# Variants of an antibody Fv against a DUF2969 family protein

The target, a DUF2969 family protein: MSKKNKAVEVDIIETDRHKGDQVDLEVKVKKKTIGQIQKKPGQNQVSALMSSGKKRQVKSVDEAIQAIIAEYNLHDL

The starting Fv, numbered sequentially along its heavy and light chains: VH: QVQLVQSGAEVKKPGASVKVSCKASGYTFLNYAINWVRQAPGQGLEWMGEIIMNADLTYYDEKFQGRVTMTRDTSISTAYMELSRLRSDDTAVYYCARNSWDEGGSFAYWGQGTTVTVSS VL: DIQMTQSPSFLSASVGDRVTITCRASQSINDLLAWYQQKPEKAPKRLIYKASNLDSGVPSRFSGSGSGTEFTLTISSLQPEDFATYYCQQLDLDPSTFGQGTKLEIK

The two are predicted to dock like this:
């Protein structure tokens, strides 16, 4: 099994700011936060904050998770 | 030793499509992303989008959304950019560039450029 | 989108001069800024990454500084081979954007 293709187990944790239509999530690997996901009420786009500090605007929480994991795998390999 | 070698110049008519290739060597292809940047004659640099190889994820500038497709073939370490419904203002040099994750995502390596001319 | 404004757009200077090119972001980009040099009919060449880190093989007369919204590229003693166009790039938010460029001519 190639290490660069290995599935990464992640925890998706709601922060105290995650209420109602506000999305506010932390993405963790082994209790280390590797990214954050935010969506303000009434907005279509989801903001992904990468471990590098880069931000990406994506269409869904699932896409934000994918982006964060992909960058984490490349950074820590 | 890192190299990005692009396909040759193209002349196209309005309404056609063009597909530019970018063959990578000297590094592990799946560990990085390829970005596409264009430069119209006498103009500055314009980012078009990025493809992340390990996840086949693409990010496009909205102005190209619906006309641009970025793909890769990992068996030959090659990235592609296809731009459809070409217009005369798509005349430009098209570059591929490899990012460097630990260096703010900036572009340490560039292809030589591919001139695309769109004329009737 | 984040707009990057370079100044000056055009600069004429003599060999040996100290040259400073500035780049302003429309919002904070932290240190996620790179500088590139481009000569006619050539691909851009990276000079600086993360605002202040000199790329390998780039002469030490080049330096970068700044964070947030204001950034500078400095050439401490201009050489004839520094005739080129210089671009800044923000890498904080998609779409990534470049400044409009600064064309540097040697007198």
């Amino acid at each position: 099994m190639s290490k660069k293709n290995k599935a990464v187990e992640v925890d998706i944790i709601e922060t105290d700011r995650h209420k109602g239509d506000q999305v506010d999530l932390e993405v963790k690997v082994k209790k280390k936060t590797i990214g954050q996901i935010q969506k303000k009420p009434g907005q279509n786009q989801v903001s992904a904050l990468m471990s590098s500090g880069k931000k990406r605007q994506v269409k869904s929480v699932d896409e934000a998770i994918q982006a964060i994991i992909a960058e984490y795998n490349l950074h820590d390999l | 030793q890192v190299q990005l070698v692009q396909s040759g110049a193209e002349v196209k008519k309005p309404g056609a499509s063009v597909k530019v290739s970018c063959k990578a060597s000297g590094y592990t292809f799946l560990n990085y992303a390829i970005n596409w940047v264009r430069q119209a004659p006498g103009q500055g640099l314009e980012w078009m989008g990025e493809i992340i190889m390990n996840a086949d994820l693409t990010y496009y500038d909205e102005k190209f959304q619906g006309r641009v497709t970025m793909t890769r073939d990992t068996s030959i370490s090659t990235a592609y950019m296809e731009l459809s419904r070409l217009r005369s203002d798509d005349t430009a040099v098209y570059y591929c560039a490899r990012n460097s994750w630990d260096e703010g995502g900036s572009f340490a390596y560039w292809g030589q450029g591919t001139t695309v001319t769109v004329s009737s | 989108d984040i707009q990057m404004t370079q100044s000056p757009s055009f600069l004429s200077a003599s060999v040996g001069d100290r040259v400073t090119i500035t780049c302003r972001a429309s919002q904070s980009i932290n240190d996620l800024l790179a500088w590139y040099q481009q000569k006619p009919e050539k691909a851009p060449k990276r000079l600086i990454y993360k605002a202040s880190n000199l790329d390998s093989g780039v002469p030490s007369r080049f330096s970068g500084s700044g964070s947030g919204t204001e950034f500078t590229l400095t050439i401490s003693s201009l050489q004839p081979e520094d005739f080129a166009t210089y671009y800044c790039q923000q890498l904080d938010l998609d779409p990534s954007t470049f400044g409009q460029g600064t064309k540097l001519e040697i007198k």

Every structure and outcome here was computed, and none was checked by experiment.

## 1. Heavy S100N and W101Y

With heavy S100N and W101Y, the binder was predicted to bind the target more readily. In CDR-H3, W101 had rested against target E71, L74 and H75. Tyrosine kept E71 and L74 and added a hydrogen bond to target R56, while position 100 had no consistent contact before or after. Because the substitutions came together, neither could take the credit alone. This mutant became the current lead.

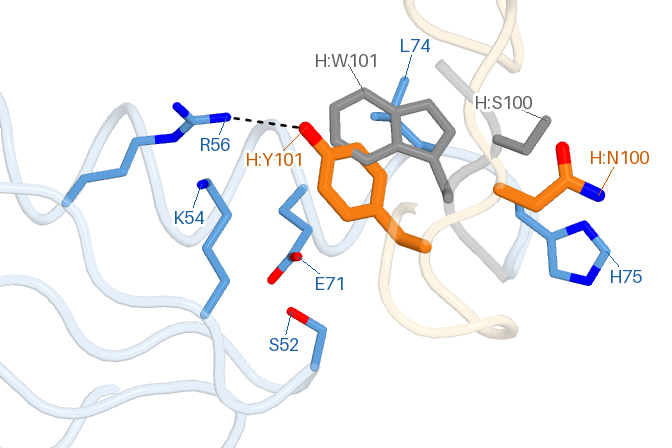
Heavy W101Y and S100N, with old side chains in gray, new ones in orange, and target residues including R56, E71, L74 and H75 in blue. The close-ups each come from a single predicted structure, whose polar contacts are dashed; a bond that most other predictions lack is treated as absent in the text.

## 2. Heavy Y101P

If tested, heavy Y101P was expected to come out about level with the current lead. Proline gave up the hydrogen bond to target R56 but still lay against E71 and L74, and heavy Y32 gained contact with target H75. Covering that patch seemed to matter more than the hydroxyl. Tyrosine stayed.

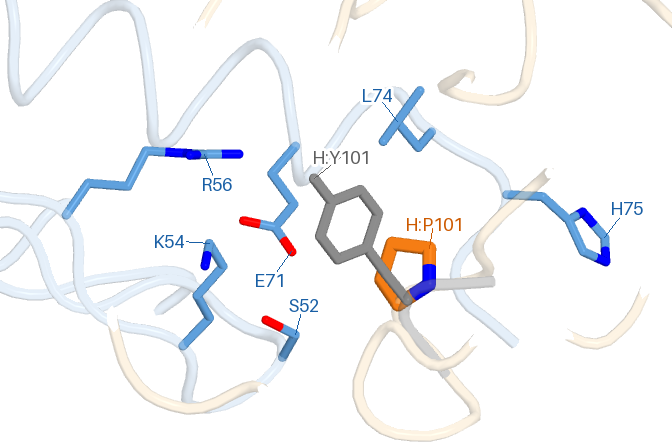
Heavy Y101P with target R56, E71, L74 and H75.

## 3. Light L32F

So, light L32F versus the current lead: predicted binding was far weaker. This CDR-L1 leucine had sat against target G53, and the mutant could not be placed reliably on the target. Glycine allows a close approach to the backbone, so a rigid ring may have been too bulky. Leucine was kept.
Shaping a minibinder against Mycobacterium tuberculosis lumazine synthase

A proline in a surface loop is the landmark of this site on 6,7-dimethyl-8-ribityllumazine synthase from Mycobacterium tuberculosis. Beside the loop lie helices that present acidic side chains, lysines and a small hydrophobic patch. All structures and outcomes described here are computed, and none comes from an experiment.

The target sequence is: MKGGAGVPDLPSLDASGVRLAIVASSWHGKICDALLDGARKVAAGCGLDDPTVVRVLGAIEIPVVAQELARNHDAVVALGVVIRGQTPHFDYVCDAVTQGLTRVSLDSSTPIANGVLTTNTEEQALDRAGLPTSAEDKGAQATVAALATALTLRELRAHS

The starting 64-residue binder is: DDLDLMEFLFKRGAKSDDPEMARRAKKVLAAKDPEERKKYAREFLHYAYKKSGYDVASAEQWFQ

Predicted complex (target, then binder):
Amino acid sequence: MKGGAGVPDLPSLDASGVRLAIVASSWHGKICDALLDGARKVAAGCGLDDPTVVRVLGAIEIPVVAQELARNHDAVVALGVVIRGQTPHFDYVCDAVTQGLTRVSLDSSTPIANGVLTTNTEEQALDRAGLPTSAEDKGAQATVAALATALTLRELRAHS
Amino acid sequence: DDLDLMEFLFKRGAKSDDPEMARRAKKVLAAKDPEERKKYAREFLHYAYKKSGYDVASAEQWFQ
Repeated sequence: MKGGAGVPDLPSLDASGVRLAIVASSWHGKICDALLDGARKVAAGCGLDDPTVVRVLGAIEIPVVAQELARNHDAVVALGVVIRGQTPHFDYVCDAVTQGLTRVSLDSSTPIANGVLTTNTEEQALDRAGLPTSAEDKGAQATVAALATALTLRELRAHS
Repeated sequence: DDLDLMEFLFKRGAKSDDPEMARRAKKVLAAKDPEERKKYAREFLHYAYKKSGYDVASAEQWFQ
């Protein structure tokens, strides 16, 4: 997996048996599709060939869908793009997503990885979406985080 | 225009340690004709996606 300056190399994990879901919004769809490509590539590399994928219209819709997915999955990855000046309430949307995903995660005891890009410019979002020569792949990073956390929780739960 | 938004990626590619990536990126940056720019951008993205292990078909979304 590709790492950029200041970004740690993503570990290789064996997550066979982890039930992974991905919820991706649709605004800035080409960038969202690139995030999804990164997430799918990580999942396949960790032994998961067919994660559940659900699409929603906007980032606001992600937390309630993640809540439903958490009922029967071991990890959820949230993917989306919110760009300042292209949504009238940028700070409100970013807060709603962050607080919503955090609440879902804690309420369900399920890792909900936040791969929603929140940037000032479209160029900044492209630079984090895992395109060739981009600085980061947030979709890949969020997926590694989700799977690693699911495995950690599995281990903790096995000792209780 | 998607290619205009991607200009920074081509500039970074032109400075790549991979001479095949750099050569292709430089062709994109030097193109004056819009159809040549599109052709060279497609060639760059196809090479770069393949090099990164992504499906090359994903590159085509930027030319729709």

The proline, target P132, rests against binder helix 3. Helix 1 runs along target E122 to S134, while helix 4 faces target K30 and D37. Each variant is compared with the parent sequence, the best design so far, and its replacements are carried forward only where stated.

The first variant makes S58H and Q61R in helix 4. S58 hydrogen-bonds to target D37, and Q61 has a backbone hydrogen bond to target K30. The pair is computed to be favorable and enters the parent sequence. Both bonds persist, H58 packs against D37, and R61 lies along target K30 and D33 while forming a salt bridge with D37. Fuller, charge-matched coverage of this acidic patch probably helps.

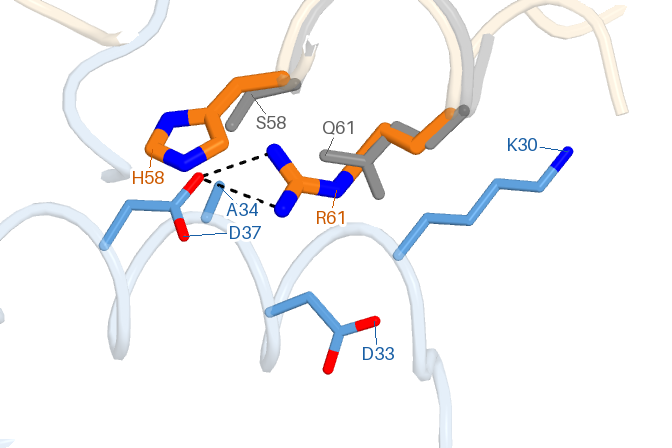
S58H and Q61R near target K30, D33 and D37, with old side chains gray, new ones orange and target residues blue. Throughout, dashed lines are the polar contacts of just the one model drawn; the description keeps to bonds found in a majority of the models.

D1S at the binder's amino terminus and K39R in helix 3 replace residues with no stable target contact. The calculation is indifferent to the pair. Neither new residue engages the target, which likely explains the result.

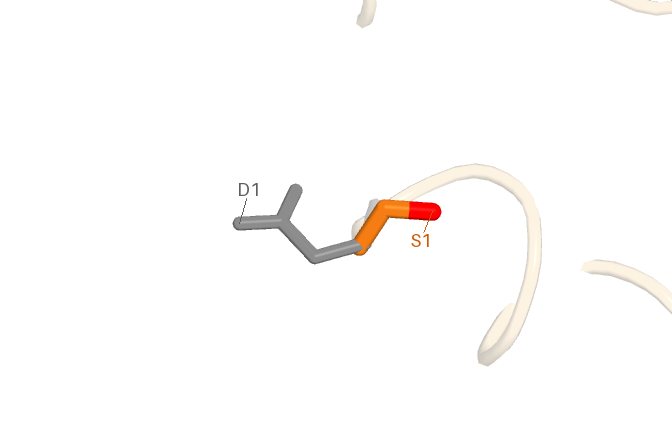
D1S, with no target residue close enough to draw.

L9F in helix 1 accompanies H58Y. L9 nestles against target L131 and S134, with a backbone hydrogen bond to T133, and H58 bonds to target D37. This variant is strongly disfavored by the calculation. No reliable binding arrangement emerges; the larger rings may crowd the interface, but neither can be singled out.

++++

• Exercise objective: Tell how many lines in the material hold the word "Repeated". Reply with the number only.

• Task output: 2